* **What is required**:
The listing below is the input. Say how many of its lines contain "interaction", giving the number alone.

* **Excerpted records**:
== Segment start ==
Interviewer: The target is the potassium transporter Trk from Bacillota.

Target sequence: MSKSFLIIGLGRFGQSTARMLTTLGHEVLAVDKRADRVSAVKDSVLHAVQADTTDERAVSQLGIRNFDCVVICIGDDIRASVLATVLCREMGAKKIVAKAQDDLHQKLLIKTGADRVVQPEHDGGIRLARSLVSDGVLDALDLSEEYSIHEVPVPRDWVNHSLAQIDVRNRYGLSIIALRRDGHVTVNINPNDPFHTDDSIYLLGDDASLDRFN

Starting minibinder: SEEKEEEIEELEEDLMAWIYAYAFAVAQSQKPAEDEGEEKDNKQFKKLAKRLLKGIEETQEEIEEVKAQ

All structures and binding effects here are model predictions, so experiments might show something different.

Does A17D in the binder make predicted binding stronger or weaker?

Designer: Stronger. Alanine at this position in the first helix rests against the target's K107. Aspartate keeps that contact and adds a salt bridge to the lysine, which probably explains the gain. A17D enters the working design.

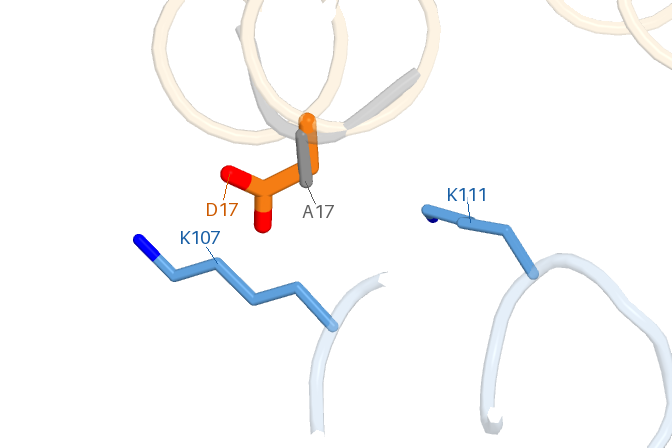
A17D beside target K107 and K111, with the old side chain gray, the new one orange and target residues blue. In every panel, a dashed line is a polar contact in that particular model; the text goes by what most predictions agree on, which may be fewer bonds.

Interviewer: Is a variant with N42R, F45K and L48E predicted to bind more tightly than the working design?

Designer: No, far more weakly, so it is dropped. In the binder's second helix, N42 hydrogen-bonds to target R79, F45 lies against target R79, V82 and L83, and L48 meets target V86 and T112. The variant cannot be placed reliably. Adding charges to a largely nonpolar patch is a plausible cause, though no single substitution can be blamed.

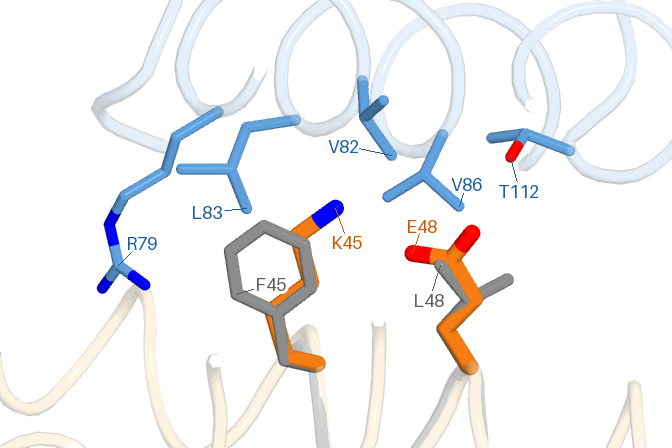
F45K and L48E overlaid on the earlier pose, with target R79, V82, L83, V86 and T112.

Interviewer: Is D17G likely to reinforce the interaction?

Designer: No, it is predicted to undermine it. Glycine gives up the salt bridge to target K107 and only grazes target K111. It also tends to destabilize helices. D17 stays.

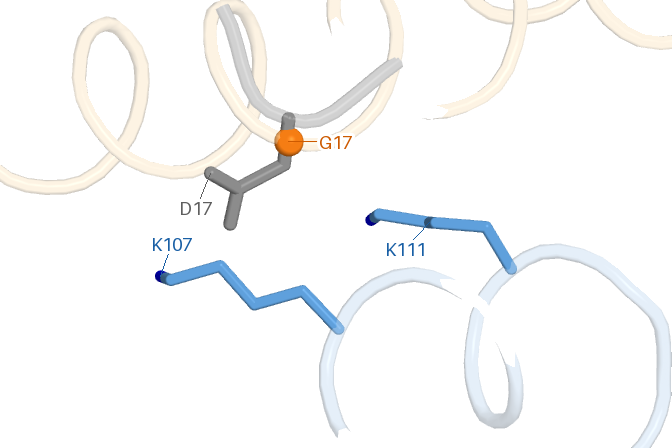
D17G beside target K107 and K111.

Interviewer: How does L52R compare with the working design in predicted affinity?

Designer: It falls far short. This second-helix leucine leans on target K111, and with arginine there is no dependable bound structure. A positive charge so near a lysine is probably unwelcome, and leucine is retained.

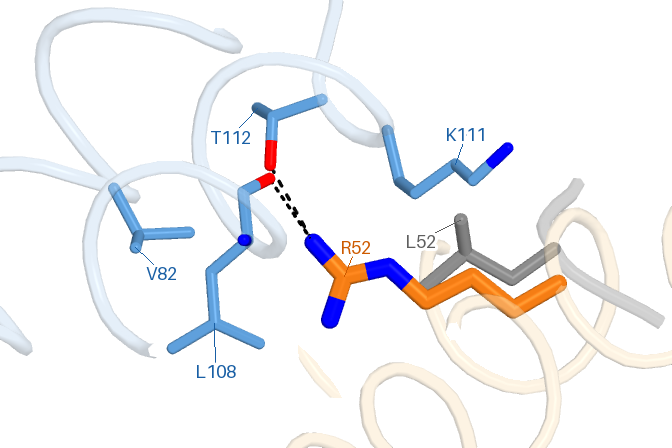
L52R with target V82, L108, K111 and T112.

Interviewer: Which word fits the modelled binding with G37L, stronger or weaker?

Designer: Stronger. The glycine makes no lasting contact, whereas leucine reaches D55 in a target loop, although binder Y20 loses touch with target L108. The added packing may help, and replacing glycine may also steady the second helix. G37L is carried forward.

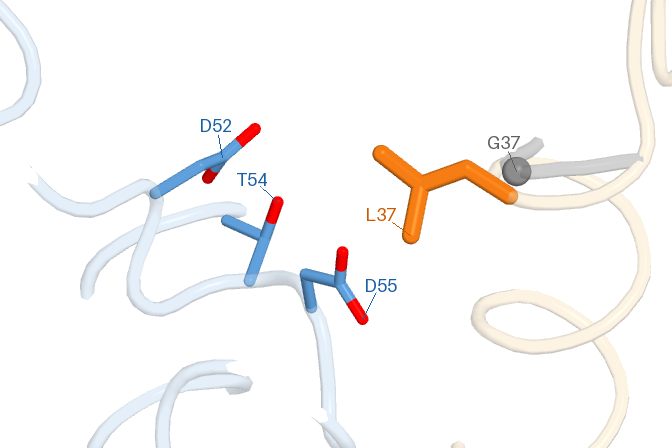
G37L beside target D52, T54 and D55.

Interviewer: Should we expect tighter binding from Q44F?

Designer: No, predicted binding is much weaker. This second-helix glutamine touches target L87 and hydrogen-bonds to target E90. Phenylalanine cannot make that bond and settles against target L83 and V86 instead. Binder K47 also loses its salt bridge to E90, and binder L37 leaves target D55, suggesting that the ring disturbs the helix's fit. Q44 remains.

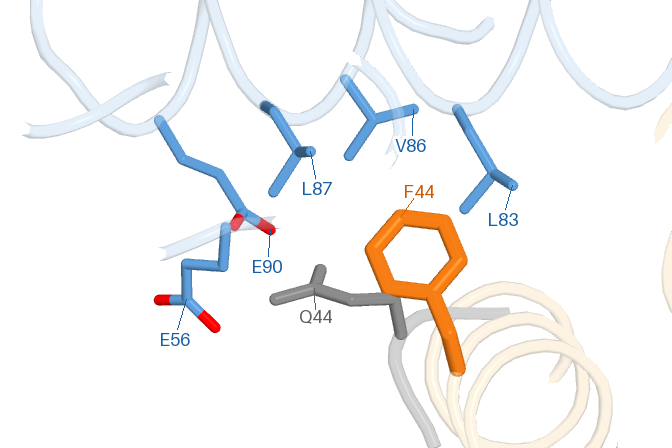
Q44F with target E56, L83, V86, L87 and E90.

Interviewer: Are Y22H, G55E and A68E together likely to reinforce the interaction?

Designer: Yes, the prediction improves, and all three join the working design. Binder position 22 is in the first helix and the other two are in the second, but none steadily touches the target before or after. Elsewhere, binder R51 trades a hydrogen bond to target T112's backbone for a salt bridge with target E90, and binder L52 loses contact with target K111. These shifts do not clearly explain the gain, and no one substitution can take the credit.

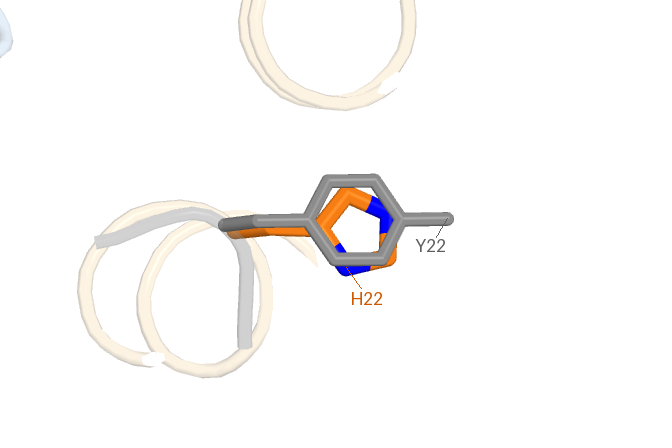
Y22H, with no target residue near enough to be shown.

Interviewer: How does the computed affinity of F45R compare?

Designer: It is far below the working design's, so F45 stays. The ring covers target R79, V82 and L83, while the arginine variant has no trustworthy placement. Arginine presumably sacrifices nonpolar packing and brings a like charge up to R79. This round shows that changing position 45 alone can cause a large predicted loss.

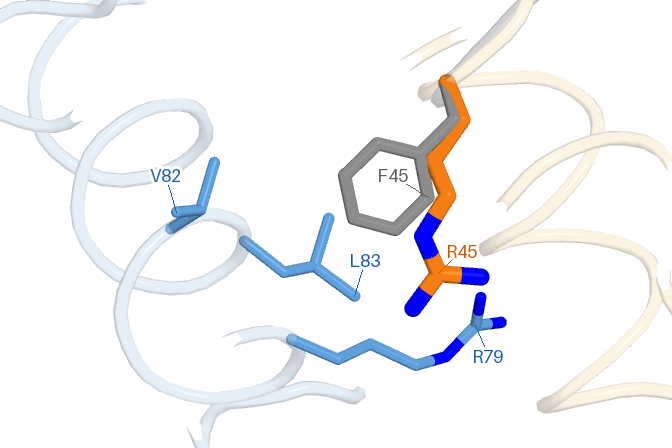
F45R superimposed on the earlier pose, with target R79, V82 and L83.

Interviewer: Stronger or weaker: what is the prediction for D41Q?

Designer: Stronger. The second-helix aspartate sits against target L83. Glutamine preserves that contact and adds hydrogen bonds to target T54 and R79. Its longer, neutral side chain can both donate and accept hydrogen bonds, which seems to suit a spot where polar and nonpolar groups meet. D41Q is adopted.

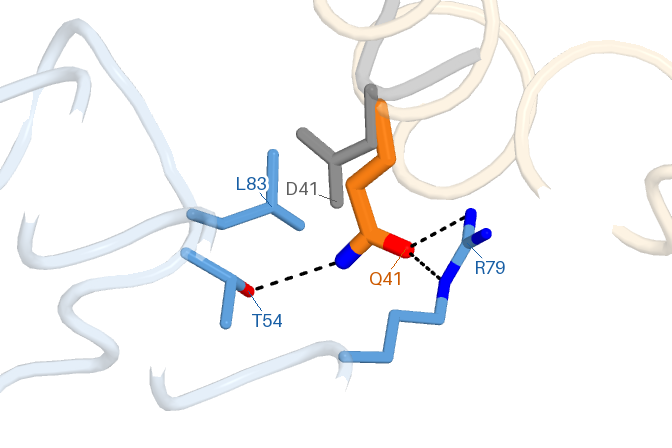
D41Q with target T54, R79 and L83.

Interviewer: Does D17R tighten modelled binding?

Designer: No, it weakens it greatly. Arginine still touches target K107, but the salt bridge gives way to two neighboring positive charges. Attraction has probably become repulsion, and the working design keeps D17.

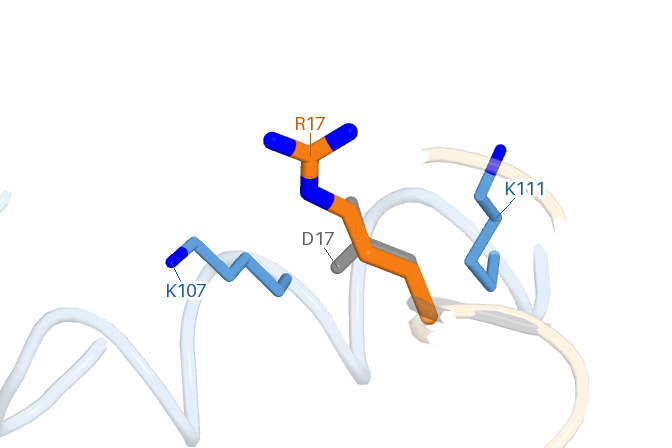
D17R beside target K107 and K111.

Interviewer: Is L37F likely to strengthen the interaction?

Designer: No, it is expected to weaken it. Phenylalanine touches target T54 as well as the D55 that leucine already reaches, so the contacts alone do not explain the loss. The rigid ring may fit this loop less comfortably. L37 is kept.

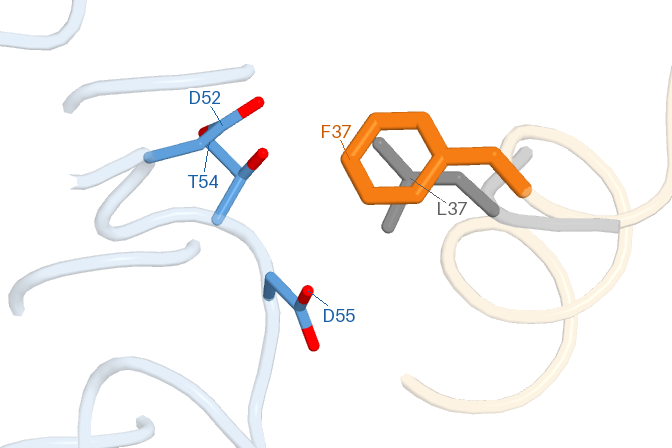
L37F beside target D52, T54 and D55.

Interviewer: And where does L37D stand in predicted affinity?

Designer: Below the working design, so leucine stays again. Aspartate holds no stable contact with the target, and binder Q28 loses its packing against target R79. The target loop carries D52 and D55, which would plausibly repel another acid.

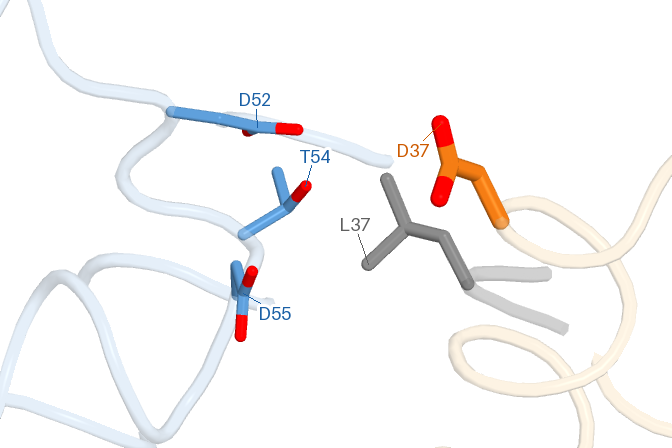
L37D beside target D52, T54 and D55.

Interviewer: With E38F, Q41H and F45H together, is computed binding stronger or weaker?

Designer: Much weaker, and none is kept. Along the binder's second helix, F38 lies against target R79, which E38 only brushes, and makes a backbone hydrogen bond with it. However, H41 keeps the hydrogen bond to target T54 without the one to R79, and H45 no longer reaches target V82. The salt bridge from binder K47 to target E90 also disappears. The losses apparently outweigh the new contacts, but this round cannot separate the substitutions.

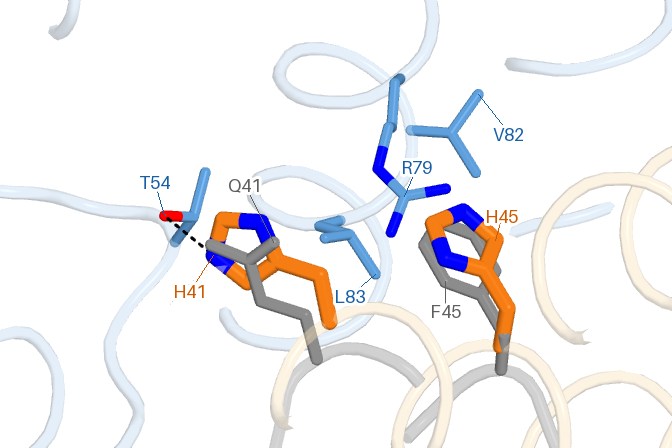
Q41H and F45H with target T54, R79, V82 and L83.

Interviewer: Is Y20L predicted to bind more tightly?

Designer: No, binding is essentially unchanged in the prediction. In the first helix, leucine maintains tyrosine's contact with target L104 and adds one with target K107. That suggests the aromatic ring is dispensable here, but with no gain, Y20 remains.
== Segment end ==
* **The answer**:
3